=== Source data ===

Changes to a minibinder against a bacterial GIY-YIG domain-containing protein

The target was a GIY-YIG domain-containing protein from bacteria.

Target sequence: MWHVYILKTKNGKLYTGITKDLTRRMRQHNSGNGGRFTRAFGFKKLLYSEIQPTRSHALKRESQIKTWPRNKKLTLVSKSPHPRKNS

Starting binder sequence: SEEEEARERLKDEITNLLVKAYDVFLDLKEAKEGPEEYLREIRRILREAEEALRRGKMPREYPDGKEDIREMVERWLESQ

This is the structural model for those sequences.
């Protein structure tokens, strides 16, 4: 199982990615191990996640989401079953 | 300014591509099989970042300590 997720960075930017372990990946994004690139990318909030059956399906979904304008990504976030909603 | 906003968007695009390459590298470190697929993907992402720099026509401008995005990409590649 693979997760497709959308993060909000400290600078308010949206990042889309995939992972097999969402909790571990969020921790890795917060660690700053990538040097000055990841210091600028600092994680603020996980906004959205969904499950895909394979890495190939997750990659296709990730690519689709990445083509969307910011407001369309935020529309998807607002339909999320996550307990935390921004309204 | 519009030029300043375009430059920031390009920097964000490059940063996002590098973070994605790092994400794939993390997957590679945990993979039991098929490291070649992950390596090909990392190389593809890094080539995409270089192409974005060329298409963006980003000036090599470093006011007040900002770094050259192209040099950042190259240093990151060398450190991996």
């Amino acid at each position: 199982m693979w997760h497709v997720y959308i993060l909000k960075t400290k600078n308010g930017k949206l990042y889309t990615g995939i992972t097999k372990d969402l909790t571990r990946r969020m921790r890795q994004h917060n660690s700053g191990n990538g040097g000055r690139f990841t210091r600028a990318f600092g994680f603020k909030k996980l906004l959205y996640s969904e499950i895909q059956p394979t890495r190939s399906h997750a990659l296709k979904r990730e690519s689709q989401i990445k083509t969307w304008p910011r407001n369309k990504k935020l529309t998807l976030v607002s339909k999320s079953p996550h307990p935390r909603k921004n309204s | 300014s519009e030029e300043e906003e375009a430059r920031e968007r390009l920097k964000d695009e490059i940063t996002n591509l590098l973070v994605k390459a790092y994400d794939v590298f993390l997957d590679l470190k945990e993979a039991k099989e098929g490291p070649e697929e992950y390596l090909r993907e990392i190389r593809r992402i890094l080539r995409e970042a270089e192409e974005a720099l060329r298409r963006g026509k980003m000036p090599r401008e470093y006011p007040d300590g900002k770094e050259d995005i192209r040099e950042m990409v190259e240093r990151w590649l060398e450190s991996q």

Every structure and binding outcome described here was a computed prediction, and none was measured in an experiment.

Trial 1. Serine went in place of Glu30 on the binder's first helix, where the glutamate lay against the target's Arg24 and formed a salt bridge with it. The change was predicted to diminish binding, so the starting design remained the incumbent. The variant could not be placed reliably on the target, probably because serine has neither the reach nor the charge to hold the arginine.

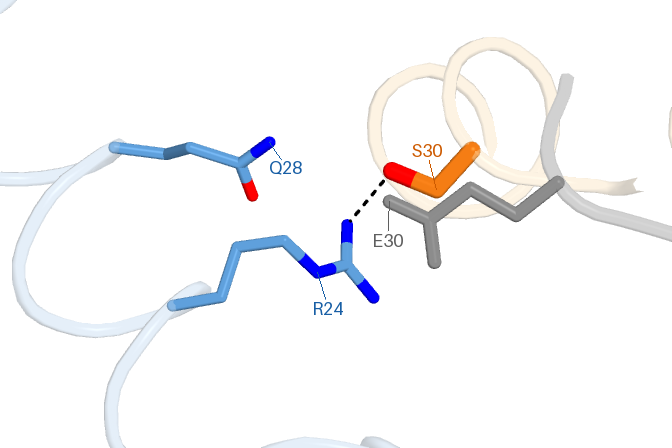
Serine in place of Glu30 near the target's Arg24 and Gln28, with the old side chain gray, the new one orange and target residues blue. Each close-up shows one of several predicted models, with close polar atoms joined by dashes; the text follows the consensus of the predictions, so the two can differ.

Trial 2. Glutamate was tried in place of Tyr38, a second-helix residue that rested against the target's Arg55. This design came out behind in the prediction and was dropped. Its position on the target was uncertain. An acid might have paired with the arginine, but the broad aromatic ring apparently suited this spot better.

===

* Exercise prompt
Word for word, return the material above; the pictures stay out.

* Exercise result
Changes to a minibinder against a bacterial GIY-YIG domain-containing protein

The target was a GIY-YIG domain-containing protein from bacteria.

Target sequence: MWHVYILKTKNGKLYTGITKDLTRRMRQHNSGNGGRFTRAFGFKKLLYSEIQPTRSHALKRESQIKTWPRNKKLTLVSKSPHPRKNS

Starting binder sequence: SEEEEARERLKDEITNLLVKAYDVFLDLKEAKEGPEEYLREIRRILREAEEALRRGKMPREYPDGKEDIREMVERWLESQ

This is the structural model for those sequences.
């Protein structure tokens, strides 16, 4: 199982990615191990996640989401079953 | 300014591509099989970042300590 997720960075930017372990990946994004690139990318909030059956399906979904304008990504976030909603 | 906003968007695009390459590298470190697929993907992402720099026509401008995005990409590649 693979997760497709959308993060909000400290600078308010949206990042889309995939992972097999969402909790571990969020921790890795917060660690700053990538040097000055990841210091600028600092994680603020996980906004959205969904499950895909394979890495190939997750990659296709990730690519689709990445083509969307910011407001369309935020529309998807607002339909999320996550307990935390921004309204 | 519009030029300043375009430059920031390009920097964000490059940063996002590098973070994605790092994400794939993390997957590679945990993979039991098929490291070649992950390596090909990392190389593809890094080539995409270089192409974005060329298409963006980003000036090599470093006011007040900002770094050259192209040099950042190259240093990151060398450190991996």
């Amino acid at each position: 199982m693979w997760h497709v997720y959308i993060l909000k960075t400290k600078n308010g930017k949206l990042y889309t990615g995939i992972t097999k372990d969402l909790t571990r990946r969020m921790r890795q994004h917060n660690s700053g191990n990538g040097g000055r690139f990841t210091r600028a990318f600092g994680f603020k909030k996980l906004l959205y996640s969904e499950i895909q059956p394979t890495r190939s399906h997750a990659l296709k979904r990730e690519s689709q989401i990445k083509t969307w304008p910011r407001n369309k990504k935020l529309t998807l976030v607002s339909k999320s079953p996550h307990p935390r909603k921004n309204s | 300014s519009e030029e300043e906003e375009a430059r920031e968007r390009l920097k964000d695009e490059i940063t996002n591509l590098l973070v994605k390459a790092y994400d794939v590298f993390l997957d590679l470190k945990e993979a039991k099989e098929g490291p070649e697929e992950y390596l090909r993907e990392i190389r593809r992402i890094l080539r995409e970042a270089e192409e974005a720099l060329r298409r963006g026509k980003m000036p090599r401008e470093y006011p007040d300590g900002k770094e050259d995005i192209r040099e950042m990409v190259e240093r990151w590649l060398e450190s991996q």

Every structure and binding outcome described here was a computed prediction, and none was measured in an experiment.

Trial 1. Serine went in place of Glu30 on the binder's first helix, where the glutamate lay against the target's Arg24 and formed a salt bridge with it. The change was predicted to diminish binding, so the starting design remained the incumbent. The variant could not be placed reliably on the target, probably because serine has neither the reach nor the charge to hold the arginine.

Serine in place of Glu30 near the target's Arg24 and Gln28, with the old side chain gray, the new one orange and target residues blue. Each close-up shows one of several predicted models, with close polar atoms joined by dashes; the text follows the consensus of the predictions, so the two can differ.

Trial 2. Glutamate was tried in place of Tyr38, a second-helix residue that rested against the target's Arg55. This design came out behind in the prediction and was dropped. Its position on the target was uncertain. An acid might have paired with the arginine, but the broad aromatic ring apparently suited this spot better.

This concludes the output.